:: TASK DESCRIPTION ::
Skip the pictures and repeat each line of the data exactly.

:: WORKING DATA ::
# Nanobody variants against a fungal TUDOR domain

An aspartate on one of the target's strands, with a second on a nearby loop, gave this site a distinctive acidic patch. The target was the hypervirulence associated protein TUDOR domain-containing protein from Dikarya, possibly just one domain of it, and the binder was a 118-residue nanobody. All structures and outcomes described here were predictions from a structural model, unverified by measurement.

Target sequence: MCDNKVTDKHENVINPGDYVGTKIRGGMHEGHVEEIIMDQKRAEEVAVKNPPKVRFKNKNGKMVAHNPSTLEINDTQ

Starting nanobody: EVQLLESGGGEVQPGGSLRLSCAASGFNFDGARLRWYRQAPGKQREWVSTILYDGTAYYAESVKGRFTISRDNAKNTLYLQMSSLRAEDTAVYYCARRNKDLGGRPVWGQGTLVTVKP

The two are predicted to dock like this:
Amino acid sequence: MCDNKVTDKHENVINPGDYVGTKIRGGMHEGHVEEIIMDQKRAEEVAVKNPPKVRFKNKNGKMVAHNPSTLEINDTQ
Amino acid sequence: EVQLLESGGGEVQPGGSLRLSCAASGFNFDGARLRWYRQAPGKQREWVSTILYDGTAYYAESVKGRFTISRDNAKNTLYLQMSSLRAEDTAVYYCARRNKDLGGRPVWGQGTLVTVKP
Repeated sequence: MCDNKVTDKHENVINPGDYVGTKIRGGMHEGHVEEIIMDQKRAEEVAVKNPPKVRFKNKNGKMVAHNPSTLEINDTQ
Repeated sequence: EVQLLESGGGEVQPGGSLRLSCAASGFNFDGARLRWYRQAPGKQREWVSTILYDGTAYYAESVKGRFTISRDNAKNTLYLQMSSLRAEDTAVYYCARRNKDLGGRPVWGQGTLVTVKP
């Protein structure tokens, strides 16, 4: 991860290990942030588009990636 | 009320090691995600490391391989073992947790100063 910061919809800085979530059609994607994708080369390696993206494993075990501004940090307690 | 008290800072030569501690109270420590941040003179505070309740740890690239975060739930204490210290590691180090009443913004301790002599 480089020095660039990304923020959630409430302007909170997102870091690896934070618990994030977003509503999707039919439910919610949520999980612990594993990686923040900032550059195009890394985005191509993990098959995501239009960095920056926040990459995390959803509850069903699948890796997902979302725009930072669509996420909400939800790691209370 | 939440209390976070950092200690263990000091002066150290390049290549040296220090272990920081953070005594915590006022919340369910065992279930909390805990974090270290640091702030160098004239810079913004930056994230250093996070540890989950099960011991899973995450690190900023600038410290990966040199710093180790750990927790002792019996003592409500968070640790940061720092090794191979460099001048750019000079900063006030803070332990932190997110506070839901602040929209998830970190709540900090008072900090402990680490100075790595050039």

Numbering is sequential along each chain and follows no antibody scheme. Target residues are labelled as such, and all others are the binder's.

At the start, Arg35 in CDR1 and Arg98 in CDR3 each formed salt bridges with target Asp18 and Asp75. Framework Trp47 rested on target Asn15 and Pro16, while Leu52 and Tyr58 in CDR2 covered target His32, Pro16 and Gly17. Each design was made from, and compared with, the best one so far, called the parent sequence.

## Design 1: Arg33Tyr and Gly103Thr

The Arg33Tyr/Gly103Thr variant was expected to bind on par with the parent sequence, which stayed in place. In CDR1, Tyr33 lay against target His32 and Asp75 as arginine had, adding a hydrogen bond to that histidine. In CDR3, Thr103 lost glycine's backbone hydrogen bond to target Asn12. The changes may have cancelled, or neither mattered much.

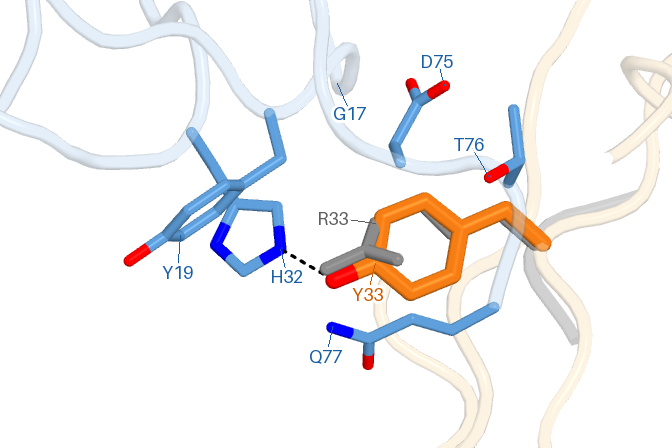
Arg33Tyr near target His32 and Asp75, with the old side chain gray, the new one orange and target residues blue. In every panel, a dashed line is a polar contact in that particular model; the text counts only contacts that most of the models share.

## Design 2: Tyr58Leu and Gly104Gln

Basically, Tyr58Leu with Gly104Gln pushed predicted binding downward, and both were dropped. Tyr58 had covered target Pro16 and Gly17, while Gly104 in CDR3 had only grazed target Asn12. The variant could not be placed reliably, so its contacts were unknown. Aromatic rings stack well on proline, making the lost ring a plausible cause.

:: ANSWER TO THE EXERCISE ::
# Nanobody variants against a fungal TUDOR domain

An aspartate on one of the target's strands, with a second on a nearby loop, gave this site a distinctive acidic patch. The target was the hypervirulence associated protein TUDOR domain-containing protein from Dikarya, possibly just one domain of it, and the binder was a 118-residue nanobody. All structures and outcomes described here were predictions from a structural model, unverified by measurement.

Target sequence: MCDNKVTDKHENVINPGDYVGTKIRGGMHEGHVEEIIMDQKRAEEVAVKNPPKVRFKNKNGKMVAHNPSTLEINDTQ

Starting nanobody: EVQLLESGGGEVQPGGSLRLSCAASGFNFDGARLRWYRQAPGKQREWVSTILYDGTAYYAESVKGRFTISRDNAKNTLYLQMSSLRAEDTAVYYCARRNKDLGGRPVWGQGTLVTVKP

The two are predicted to dock like this:
Amino acid sequence: MCDNKVTDKHENVINPGDYVGTKIRGGMHEGHVEEIIMDQKRAEEVAVKNPPKVRFKNKNGKMVAHNPSTLEINDTQ
Amino acid sequence: EVQLLESGGGEVQPGGSLRLSCAASGFNFDGARLRWYRQAPGKQREWVSTILYDGTAYYAESVKGRFTISRDNAKNTLYLQMSSLRAEDTAVYYCARRNKDLGGRPVWGQGTLVTVKP
Repeated sequence: MCDNKVTDKHENVINPGDYVGTKIRGGMHEGHVEEIIMDQKRAEEVAVKNPPKVRFKNKNGKMVAHNPSTLEINDTQ
Repeated sequence: EVQLLESGGGEVQPGGSLRLSCAASGFNFDGARLRWYRQAPGKQREWVSTILYDGTAYYAESVKGRFTISRDNAKNTLYLQMSSLRAEDTAVYYCARRNKDLGGRPVWGQGTLVTVKP
């Protein structure tokens, strides 16, 4: 991860290990942030588009990636 | 009320090691995600490391391989073992947790100063 910061919809800085979530059609994607994708080369390696993206494993075990501004940090307690 | 008290800072030569501690109270420590941040003179505070309740740890690239975060739930204490210290590691180090009443913004301790002599 480089020095660039990304923020959630409430302007909170997102870091690896934070618990994030977003509503999707039919439910919610949520999980612990594993990686923040900032550059195009890394985005191509993990098959995501239009960095920056926040990459995390959803509850069903699948890796997902979302725009930072669509996420909400939800790691209370 | 939440209390976070950092200690263990000091002066150290390049290549040296220090272990920081953070005594915590006022919340369910065992279930909390805990974090270290640091702030160098004239810079913004930056994230250093996070540890989950099960011991899973995450690190900023600038410290990966040199710093180790750990927790002792019996003592409500968070640790940061720092090794191979460099001048750019000079900063006030803070332990932190997110506070839901602040929209998830970190709540900090008072900090402990680490100075790595050039």

Numbering is sequential along each chain and follows no antibody scheme. Target residues are labelled as such, and all others are the binder's.

At the start, Arg35 in CDR1 and Arg98 in CDR3 each formed salt bridges with target Asp18 and Asp75. Framework Trp47 rested on target Asn15 and Pro16, while Leu52 and Tyr58 in CDR2 covered target His32, Pro16 and Gly17. Each design was made from, and compared with, the best one so far, called the parent sequence.

## Design 1: Arg33Tyr and Gly103Thr

The Arg33Tyr/Gly103Thr variant was expected to bind on par with the parent sequence, which stayed in place. In CDR1, Tyr33 lay against target His32 and Asp75 as arginine had, adding a hydrogen bond to that histidine. In CDR3, Thr103 lost glycine's backbone hydrogen bond to target Asn12. The changes may have cancelled, or neither mattered much.

Arg33Tyr near target His32 and Asp75, with the old side chain gray, the new one orange and target residues blue. In every panel, a dashed line is a polar contact in that particular model; the text counts only contacts that most of the models share.

## Design 2: Tyr58Leu and Gly104Gln

Basically, Tyr58Leu with Gly104Gln pushed predicted binding downward, and both were dropped. Tyr58 had covered target Pro16 and Gly17, while Gly104 in CDR3 had only grazed target Asn12. The variant could not be placed reliably, so its contacts were unknown. Aromatic rings stack well on proline, making the lost ring a plausible cause.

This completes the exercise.